Экспрессия более 550 генов бактерий B. pertussis, из которых 245 являются vir-активируемыми генами (virulence activated genes, vag) и 326 — vir-репрессируемыми (virulence repressed genes, vrg), регулируется двухкомпонентной системой BvgA/BvgS в результате фосфорилирования регулятора транскрипции BvgA (BvgA~P) сенсорной фосфокиназой BvgS. Все известные гены вирулентности бактерий, включая bvgAS, относятся к vag-генам, экспрессирующимся в вирулентной фазе I, при этом vrg-гены экспрессируются в IV фазе, в авирулентном состоянии бактерии. Промежуточные фазы вирулентности II и III характеризуются частичной экспрессией vag- и vrg-генов.

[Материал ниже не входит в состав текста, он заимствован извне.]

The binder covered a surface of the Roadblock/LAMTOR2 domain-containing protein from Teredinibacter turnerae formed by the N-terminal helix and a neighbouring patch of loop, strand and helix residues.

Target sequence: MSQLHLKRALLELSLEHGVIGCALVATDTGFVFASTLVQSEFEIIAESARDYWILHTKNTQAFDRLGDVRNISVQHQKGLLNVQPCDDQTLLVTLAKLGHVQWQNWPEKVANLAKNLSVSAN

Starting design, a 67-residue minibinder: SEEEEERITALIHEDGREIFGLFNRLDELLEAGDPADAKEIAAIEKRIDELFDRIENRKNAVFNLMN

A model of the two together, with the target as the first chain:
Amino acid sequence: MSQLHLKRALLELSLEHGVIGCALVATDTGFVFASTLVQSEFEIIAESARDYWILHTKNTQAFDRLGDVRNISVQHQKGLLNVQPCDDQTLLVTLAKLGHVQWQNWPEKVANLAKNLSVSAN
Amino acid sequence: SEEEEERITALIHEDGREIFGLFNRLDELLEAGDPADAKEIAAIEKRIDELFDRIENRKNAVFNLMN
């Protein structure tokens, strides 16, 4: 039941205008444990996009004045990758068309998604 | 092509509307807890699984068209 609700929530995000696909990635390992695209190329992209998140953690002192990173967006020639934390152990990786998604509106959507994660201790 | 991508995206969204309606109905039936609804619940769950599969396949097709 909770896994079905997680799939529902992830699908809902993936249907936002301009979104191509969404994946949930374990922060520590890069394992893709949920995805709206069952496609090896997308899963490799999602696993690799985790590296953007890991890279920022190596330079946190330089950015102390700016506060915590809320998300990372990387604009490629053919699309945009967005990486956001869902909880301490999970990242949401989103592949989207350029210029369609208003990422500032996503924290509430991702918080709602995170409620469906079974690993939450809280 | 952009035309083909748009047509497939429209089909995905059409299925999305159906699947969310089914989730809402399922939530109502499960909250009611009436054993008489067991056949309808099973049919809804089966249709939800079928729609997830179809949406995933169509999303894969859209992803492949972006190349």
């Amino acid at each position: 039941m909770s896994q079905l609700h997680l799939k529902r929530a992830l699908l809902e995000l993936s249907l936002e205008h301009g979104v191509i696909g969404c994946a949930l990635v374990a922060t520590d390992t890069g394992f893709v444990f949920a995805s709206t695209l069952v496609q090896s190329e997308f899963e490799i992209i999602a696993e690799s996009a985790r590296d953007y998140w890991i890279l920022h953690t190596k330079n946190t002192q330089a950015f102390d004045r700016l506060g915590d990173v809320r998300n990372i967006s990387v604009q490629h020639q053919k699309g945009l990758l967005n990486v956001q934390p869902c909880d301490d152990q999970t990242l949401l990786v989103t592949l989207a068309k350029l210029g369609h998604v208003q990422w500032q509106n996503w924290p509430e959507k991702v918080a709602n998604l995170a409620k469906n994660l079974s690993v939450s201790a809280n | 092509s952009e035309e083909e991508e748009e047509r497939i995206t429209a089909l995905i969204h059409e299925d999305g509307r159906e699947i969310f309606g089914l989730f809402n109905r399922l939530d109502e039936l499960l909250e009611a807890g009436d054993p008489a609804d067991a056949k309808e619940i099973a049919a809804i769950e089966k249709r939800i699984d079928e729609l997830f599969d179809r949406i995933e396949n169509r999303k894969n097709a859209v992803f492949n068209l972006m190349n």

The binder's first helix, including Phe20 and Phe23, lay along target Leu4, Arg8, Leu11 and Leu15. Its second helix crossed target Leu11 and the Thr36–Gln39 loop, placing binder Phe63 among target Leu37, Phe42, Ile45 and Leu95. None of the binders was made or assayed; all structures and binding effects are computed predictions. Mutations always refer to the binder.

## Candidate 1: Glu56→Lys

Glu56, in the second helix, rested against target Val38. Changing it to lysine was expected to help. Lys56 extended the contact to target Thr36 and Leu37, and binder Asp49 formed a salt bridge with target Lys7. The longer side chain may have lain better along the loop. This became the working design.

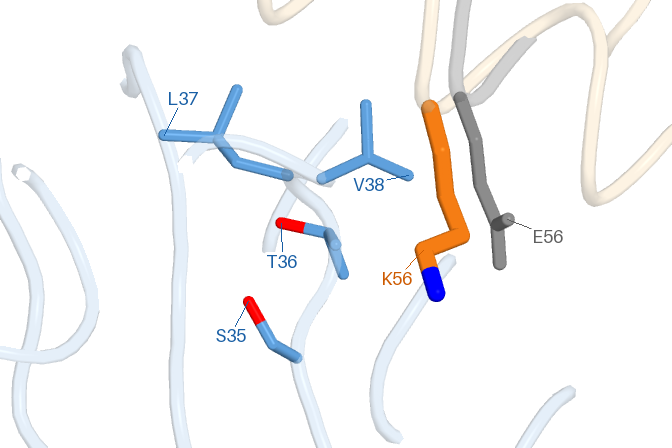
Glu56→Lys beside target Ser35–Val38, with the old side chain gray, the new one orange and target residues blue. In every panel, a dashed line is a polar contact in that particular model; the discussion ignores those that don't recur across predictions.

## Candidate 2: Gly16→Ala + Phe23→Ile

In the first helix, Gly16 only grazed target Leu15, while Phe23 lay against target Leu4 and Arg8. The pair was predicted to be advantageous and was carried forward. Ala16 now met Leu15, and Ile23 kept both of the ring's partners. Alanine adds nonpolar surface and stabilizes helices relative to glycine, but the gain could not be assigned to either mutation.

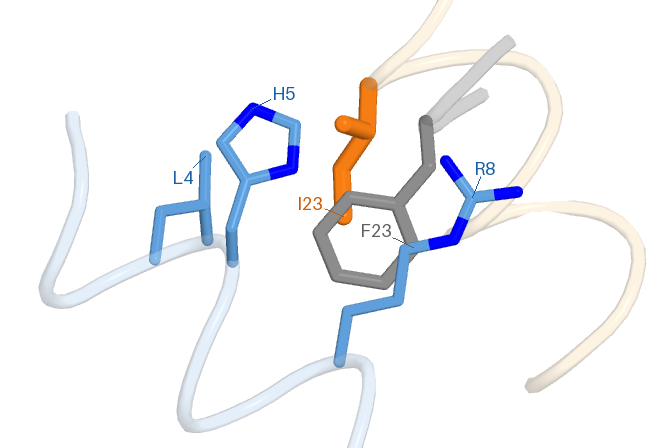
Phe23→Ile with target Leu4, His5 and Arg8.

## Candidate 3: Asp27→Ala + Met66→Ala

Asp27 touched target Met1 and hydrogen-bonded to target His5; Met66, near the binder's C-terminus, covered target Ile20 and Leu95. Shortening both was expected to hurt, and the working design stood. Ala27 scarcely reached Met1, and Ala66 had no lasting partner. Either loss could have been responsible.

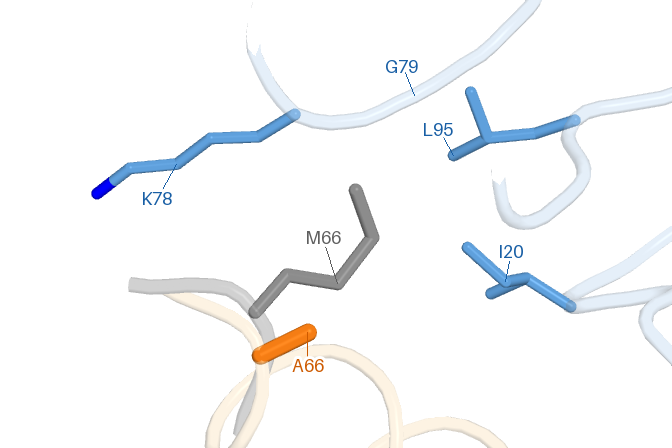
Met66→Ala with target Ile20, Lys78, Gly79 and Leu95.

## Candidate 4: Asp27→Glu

Описаны два типа мутаций, индуцирующих переход от фазы I к фазе IV in vitro: мутация со сдвигом рамки считывания («frameshift») в гене bvgS [17] и мутации, возникающие в результате внедрений мобильных генетических элементов IS481 или IS1002 в специфический сайт оперона bvgAS [18, 19]. Изменение условий культивирования бактерий также может привести к обратимому изменению фазового состояния бактерий [20]. В последние десятилетия активно обсуждаются роль и значение фазовых состояний в обеспечении выживания бактерий в организме хозяина и в передаче другому хозяину. Если роль фазы I в патогенезе коклюша не подвергается сомнению, то фаза IV считалась некоторыми исследователями «тупиком эволюции», не имеющим значения для выживания и распространения возбудителя. Однако исследования последних лет указывают, что, по крайней мере, переживание бактерий в организме хозяина, скорее всего, происходит в авирулентном фазовом состоянии [2, 21, 22].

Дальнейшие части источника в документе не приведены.